▸ What is being asked
Below are some entries. Reproduce them word for word.
──────── Supplied records ────────
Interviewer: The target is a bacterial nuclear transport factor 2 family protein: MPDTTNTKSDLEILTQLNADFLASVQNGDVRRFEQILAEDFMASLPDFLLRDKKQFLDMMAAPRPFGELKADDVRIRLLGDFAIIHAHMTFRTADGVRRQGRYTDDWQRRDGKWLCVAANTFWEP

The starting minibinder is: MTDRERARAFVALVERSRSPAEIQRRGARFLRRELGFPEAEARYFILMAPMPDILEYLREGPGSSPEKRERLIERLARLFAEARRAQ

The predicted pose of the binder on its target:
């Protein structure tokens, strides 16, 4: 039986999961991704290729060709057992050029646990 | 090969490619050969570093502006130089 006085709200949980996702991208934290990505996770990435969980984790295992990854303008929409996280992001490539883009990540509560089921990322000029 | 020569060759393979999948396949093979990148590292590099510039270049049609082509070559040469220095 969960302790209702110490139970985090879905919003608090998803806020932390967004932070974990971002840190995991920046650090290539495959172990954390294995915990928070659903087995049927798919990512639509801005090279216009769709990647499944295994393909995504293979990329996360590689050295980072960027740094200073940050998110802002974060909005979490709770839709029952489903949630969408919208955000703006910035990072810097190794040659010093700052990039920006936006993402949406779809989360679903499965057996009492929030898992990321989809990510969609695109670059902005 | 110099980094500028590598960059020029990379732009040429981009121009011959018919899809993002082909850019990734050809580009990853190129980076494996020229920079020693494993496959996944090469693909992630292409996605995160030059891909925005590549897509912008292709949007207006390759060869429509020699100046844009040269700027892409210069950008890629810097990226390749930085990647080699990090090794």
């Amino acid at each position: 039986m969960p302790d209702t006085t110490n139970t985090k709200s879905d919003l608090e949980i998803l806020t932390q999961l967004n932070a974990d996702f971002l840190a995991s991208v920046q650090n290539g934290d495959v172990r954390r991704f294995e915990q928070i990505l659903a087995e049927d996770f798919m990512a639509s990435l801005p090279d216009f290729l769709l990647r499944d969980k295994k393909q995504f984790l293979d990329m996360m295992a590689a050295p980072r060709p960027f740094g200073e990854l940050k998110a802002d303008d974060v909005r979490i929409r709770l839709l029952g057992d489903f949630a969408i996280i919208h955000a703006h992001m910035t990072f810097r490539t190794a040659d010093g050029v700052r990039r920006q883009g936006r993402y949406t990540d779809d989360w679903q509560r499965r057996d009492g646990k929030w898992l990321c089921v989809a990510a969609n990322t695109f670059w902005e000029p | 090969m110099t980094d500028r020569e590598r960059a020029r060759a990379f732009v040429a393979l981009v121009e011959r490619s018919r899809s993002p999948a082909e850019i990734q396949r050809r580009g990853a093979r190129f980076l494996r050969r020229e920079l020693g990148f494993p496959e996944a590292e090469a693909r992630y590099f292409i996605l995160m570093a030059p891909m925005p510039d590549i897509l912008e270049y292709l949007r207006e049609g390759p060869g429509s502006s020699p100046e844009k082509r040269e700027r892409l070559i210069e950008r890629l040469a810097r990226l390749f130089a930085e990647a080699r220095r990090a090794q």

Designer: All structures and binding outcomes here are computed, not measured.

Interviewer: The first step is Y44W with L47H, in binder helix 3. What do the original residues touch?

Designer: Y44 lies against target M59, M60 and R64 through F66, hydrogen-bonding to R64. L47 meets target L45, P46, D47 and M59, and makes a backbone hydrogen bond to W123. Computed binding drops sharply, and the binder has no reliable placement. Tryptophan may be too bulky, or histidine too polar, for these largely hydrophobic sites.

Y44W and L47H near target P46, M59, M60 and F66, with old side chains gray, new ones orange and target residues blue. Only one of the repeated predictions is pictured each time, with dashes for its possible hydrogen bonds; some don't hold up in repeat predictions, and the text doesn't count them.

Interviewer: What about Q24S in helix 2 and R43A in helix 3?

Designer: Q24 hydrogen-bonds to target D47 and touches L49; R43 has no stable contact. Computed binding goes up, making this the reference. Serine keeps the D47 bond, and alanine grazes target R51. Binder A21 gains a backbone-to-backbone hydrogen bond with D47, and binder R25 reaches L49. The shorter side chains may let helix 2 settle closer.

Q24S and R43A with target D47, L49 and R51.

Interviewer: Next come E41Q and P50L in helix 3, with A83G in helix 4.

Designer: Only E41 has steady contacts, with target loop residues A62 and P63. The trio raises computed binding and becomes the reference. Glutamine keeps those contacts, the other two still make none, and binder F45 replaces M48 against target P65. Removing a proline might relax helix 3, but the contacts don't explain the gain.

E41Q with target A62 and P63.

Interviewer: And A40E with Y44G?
────────
▸ Your response
Interviewer: The target is a bacterial nuclear transport factor 2 family protein: MPDTTNTKSDLEILTQLNADFLASVQNGDVRRFEQILAEDFMASLPDFLLRDKKQFLDMMAAPRPFGELKADDVRIRLLGDFAIIHAHMTFRTADGVRRQGRYTDDWQRRDGKWLCVAANTFWEP

The starting minibinder is: MTDRERARAFVALVERSRSPAEIQRRGARFLRRELGFPEAEARYFILMAPMPDILEYLREGPGSSPEKRERLIERLARLFAEARRAQ

The predicted pose of the binder on its target:
């Protein structure tokens, strides 16, 4: 039986999961991704290729060709057992050029646990 | 090969490619050969570093502006130089 006085709200949980996702991208934290990505996770990435969980984790295992990854303008929409996280992001490539883009990540509560089921990322000029 | 020569060759393979999948396949093979990148590292590099510039270049049609082509070559040469220095 969960302790209702110490139970985090879905919003608090998803806020932390967004932070974990971002840190995991920046650090290539495959172990954390294995915990928070659903087995049927798919990512639509801005090279216009769709990647499944295994393909995504293979990329996360590689050295980072960027740094200073940050998110802002974060909005979490709770839709029952489903949630969408919208955000703006910035990072810097190794040659010093700052990039920006936006993402949406779809989360679903499965057996009492929030898992990321989809990510969609695109670059902005 | 110099980094500028590598960059020029990379732009040429981009121009011959018919899809993002082909850019990734050809580009990853190129980076494996020229920079020693494993496959996944090469693909992630292409996605995160030059891909925005590549897509912008292709949007207006390759060869429509020699100046844009040269700027892409210069950008890629810097990226390749930085990647080699990090090794």
């Amino acid at each position: 039986m969960p302790d209702t006085t110490n139970t985090k709200s879905d919003l608090e949980i998803l806020t932390q999961l967004n932070a974990d996702f971002l840190a995991s991208v920046q650090n290539g934290d495959v172990r954390r991704f294995e915990q928070i990505l659903a087995e049927d996770f798919m990512a639509s990435l801005p090279d216009f290729l769709l990647r499944d969980k295994k393909q995504f984790l293979d990329m996360m295992a590689a050295p980072r060709p960027f740094g200073e990854l940050k998110a802002d303008d974060v909005r979490i929409r709770l839709l029952g057992d489903f949630a969408i996280i919208h955000a703006h992001m910035t990072f810097r490539t190794a040659d010093g050029v700052r990039r920006q883009g936006r993402y949406t990540d779809d989360w679903q509560r499965r057996d009492g646990k929030w898992l990321c089921v989809a990510a969609n990322t695109f670059w902005e000029p | 090969m110099t980094d500028r020569e590598r960059a020029r060759a990379f732009v040429a393979l981009v121009e011959r490619s018919r899809s993002p999948a082909e850019i990734q396949r050809r580009g990853a093979r190129f980076l494996r050969r020229e920079l020693g990148f494993p496959e996944a590292e090469a693909r992630y590099f292409i996605l995160m570093a030059p891909m925005p510039d590549i897509l912008e270049y292709l949007r207006e049609g390759p060869g429509s502006s020699p100046e844009k082509r040269e700027r892409l070559i210069e950008r890629l040469a810097r990226l390749f130089a930085e990647a080699r220095r990090a090794q």

Designer: All structures and binding outcomes here are computed, not measured.

Interviewer: The first step is Y44W with L47H, in binder helix 3. What do the original residues touch?

Designer: Y44 lies against target M59, M60 and R64 through F66, hydrogen-bonding to R64. L47 meets target L45, P46, D47 and M59, and makes a backbone hydrogen bond to W123. Computed binding drops sharply, and the binder has no reliable placement. Tryptophan may be too bulky, or histidine too polar, for these largely hydrophobic sites.

Y44W and L47H near target P46, M59, M60 and F66, with old side chains gray, new ones orange and target residues blue. Only one of the repeated predictions is pictured each time, with dashes for its possible hydrogen bonds; some don't hold up in repeat predictions, and the text doesn't count them.

Interviewer: What about Q24S in helix 2 and R43A in helix 3?

Designer: Q24 hydrogen-bonds to target D47 and touches L49; R43 has no stable contact. Computed binding goes up, making this the reference. Serine keeps the D47 bond, and alanine grazes target R51. Binder A21 gains a backbone-to-backbone hydrogen bond with D47, and binder R25 reaches L49. The shorter side chains may let helix 2 settle closer.

Q24S and R43A with target D47, L49 and R51.

Interviewer: Next come E41Q and P50L in helix 3, with A83G in helix 4.

Designer: Only E41 has steady contacts, with target loop residues A62 and P63. The trio raises computed binding and becomes the reference. Glutamine keeps those contacts, the other two still make none, and binder F45 replaces M48 against target P65. Removing a proline might relax helix 3, but the contacts don't explain the gain.

E41Q with target A62 and P63.

Interviewer: And A40E with Y44G?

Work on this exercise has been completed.